● PROBLEM REQUIREMENTS
Begin at the line containing "Each step introduced" in the entries below and end at the line containing "E29D with target Phe180."; transcribe that range exactly and nothing outside it.

[Records from a data collection]

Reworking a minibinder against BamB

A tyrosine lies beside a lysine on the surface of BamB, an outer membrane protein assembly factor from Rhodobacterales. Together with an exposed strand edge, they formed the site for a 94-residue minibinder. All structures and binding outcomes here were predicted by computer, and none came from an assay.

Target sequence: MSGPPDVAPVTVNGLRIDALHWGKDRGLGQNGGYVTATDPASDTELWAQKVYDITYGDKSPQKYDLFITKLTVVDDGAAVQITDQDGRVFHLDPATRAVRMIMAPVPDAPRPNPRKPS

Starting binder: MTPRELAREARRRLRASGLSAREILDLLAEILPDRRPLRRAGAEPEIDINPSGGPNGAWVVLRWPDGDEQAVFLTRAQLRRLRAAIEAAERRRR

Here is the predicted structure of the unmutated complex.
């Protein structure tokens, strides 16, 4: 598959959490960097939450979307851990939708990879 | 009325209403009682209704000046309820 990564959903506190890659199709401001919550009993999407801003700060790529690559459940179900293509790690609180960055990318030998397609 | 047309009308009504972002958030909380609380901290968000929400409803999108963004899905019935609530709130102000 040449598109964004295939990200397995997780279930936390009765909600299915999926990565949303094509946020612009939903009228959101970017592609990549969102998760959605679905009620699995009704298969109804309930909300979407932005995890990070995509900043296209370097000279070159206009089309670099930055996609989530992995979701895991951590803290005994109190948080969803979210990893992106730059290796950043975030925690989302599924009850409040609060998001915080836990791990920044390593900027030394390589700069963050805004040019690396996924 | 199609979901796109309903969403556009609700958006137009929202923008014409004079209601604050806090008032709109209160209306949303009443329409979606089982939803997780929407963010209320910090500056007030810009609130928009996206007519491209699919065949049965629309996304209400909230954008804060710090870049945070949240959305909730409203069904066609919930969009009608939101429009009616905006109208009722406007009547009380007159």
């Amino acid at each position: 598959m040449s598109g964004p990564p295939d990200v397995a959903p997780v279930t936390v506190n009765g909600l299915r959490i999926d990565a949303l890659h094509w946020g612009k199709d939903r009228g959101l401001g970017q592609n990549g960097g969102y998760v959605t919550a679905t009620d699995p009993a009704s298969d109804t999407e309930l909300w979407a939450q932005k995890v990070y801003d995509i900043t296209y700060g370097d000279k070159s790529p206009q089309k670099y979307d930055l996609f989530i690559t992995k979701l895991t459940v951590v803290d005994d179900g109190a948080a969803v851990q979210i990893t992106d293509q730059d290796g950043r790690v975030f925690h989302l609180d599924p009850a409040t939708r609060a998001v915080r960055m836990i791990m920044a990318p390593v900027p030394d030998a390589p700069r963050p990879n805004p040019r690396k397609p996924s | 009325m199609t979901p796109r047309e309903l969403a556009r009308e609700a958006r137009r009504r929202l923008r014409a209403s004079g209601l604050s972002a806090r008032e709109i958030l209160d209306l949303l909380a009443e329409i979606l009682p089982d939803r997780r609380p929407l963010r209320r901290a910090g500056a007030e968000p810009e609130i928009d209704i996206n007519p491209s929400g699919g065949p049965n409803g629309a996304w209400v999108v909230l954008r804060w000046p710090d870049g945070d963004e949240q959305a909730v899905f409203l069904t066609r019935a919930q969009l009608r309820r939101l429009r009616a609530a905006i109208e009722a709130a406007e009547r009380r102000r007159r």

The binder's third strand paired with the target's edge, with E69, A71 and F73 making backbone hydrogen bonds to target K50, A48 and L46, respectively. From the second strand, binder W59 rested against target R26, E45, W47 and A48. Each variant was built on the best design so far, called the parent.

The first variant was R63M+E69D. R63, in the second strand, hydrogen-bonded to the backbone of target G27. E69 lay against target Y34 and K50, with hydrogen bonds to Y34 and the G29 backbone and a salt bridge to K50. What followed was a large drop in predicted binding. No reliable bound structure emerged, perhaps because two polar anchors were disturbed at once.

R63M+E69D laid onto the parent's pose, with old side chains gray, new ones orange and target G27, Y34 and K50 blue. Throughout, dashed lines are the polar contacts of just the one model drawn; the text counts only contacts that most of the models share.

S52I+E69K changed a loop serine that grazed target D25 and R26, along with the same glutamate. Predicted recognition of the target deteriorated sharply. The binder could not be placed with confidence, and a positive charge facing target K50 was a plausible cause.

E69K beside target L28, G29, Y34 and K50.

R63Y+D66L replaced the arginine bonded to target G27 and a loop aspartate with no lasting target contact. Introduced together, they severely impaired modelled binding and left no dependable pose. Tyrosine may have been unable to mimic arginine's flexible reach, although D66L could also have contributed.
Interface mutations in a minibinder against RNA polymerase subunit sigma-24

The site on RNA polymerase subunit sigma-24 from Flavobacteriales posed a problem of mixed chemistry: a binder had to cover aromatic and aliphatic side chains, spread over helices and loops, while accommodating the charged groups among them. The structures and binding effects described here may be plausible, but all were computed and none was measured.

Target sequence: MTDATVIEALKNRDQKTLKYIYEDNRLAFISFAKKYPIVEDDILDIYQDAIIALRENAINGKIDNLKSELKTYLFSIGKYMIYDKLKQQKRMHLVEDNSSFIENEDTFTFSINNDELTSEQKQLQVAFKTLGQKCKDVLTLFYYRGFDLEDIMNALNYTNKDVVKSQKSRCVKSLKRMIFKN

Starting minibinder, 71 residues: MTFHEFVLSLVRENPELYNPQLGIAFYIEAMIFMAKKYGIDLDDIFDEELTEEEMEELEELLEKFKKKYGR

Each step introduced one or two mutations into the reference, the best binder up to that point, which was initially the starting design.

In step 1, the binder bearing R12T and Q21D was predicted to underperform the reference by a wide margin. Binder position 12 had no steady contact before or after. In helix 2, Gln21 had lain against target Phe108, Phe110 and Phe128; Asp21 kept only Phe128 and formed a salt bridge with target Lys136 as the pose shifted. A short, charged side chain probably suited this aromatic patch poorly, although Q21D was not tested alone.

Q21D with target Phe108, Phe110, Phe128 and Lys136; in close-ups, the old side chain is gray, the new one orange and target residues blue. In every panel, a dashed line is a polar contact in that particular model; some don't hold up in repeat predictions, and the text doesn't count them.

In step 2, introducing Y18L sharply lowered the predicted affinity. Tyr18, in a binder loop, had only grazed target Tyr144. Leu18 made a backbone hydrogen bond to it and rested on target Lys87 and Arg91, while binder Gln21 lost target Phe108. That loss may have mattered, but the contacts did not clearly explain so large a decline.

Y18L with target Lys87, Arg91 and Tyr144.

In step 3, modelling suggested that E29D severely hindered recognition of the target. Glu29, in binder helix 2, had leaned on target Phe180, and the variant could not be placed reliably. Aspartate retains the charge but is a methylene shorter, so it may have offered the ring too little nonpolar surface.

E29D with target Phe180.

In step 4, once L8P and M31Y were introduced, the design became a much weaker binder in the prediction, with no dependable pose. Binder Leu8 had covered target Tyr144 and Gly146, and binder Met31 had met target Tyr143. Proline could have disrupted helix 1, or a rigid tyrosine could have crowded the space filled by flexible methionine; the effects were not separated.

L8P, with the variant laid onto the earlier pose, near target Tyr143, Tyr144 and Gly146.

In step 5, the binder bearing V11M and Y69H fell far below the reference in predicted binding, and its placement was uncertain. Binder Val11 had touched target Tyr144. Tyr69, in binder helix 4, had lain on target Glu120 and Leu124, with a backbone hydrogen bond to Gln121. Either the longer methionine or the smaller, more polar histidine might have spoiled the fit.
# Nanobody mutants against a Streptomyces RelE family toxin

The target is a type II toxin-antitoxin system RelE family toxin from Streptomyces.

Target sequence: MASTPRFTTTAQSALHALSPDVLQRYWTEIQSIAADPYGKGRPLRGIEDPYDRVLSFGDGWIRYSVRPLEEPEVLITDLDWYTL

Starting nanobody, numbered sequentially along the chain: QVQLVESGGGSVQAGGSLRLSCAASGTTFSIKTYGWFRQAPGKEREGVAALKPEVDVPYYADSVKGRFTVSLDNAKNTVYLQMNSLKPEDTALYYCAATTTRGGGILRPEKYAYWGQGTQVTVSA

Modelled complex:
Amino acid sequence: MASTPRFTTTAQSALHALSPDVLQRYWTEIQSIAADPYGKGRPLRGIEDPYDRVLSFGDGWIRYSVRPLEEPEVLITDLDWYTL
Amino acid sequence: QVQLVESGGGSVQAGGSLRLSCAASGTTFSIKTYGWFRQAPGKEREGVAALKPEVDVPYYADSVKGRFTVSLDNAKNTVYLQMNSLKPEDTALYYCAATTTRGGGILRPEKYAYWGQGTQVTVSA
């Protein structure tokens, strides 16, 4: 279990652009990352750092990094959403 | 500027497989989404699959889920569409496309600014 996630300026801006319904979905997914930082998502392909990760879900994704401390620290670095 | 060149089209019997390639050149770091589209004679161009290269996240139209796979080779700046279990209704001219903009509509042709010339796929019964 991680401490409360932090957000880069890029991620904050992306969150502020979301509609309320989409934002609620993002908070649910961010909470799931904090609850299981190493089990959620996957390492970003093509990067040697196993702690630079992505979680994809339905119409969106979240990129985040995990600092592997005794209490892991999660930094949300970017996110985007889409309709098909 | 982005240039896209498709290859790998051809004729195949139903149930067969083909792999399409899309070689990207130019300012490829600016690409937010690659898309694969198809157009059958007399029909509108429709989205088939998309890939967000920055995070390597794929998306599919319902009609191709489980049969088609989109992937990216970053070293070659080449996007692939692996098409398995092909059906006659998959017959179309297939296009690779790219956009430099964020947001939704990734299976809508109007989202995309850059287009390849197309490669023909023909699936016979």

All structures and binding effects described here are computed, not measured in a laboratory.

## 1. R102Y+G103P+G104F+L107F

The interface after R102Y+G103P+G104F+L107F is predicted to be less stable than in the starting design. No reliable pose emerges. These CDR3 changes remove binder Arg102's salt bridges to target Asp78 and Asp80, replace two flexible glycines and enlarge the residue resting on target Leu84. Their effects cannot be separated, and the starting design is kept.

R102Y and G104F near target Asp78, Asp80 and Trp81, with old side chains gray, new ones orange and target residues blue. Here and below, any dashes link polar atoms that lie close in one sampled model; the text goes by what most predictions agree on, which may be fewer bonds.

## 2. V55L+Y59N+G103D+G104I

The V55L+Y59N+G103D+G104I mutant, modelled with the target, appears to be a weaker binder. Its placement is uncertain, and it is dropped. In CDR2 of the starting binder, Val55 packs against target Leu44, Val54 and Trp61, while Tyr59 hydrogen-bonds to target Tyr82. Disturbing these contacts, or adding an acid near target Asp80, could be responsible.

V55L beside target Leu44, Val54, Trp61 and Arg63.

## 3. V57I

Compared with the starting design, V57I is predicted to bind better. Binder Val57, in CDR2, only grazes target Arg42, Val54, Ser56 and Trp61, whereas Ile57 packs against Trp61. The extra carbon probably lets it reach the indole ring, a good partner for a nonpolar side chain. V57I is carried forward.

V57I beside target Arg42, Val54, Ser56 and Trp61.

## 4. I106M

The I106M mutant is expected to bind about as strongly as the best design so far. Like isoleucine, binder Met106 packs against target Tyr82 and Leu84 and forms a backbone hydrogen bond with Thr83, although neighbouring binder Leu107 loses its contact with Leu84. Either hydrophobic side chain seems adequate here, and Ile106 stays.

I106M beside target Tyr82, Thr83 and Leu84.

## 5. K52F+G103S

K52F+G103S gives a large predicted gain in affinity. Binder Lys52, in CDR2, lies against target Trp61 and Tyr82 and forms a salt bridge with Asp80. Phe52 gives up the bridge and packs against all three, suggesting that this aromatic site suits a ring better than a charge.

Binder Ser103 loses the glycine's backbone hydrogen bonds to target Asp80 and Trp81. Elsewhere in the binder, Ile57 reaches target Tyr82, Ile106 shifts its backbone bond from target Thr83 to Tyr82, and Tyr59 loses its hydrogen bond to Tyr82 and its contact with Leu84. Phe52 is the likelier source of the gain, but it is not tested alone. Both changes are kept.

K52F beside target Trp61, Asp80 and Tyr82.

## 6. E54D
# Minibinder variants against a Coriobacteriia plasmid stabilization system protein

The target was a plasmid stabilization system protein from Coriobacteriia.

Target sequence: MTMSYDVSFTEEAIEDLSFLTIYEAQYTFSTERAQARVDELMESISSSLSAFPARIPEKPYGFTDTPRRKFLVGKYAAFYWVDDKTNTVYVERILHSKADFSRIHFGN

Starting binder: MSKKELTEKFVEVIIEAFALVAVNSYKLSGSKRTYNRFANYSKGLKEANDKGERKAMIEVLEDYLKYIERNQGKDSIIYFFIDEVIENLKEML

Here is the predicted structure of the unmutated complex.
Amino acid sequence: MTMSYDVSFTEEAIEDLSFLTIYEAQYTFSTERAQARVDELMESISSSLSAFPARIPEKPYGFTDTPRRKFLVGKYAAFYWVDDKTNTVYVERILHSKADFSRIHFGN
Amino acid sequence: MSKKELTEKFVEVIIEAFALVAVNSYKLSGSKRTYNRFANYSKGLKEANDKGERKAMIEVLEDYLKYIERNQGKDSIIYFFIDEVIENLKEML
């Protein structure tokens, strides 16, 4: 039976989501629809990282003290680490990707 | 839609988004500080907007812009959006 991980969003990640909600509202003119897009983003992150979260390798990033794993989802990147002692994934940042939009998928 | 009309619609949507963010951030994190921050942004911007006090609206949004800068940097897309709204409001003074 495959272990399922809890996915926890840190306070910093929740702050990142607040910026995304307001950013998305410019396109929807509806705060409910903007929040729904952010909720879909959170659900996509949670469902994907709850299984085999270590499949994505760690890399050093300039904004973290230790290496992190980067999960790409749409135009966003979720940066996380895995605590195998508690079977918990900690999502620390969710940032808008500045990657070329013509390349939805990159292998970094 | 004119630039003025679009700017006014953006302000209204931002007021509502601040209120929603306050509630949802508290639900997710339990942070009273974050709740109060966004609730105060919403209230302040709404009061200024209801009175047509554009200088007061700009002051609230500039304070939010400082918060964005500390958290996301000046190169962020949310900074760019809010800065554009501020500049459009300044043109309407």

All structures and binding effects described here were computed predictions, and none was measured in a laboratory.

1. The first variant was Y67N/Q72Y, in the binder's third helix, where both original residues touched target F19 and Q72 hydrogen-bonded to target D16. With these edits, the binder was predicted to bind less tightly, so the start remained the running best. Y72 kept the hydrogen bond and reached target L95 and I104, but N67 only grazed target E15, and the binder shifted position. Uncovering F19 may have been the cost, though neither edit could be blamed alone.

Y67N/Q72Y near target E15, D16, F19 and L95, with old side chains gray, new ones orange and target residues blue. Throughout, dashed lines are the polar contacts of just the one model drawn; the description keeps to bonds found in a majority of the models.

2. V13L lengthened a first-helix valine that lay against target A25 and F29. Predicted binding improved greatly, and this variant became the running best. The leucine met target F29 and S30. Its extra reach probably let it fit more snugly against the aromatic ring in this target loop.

● SOLUTION FOR THIS TASK
Each step introduced one or two mutations into the reference, the best binder up to that point, which was initially the starting design.

In step 1, the binder bearing R12T and Q21D was predicted to underperform the reference by a wide margin. Binder position 12 had no steady contact before or after. In helix 2, Gln21 had lain against target Phe108, Phe110 and Phe128; Asp21 kept only Phe128 and formed a salt bridge with target Lys136 as the pose shifted. A short, charged side chain probably suited this aromatic patch poorly, although Q21D was not tested alone.

Q21D with target Phe108, Phe110, Phe128 and Lys136; in close-ups, the old side chain is gray, the new one orange and target residues blue. In every panel, a dashed line is a polar contact in that particular model; some don't hold up in repeat predictions, and the text doesn't count them.

In step 2, introducing Y18L sharply lowered the predicted affinity. Tyr18, in a binder loop, had only grazed target Tyr144. Leu18 made a backbone hydrogen bond to it and rested on target Lys87 and Arg91, while binder Gln21 lost target Phe108. That loss may have mattered, but the contacts did not clearly explain so large a decline.

Y18L with target Lys87, Arg91 and Tyr144.

In step 3, modelling suggested that E29D severely hindered recognition of the target. Glu29, in binder helix 2, had leaned on target Phe180, and the variant could not be placed reliably. Aspartate retains the charge but is a methylene shorter, so it may have offered the ring too little nonpolar surface.

E29D with target Phe180.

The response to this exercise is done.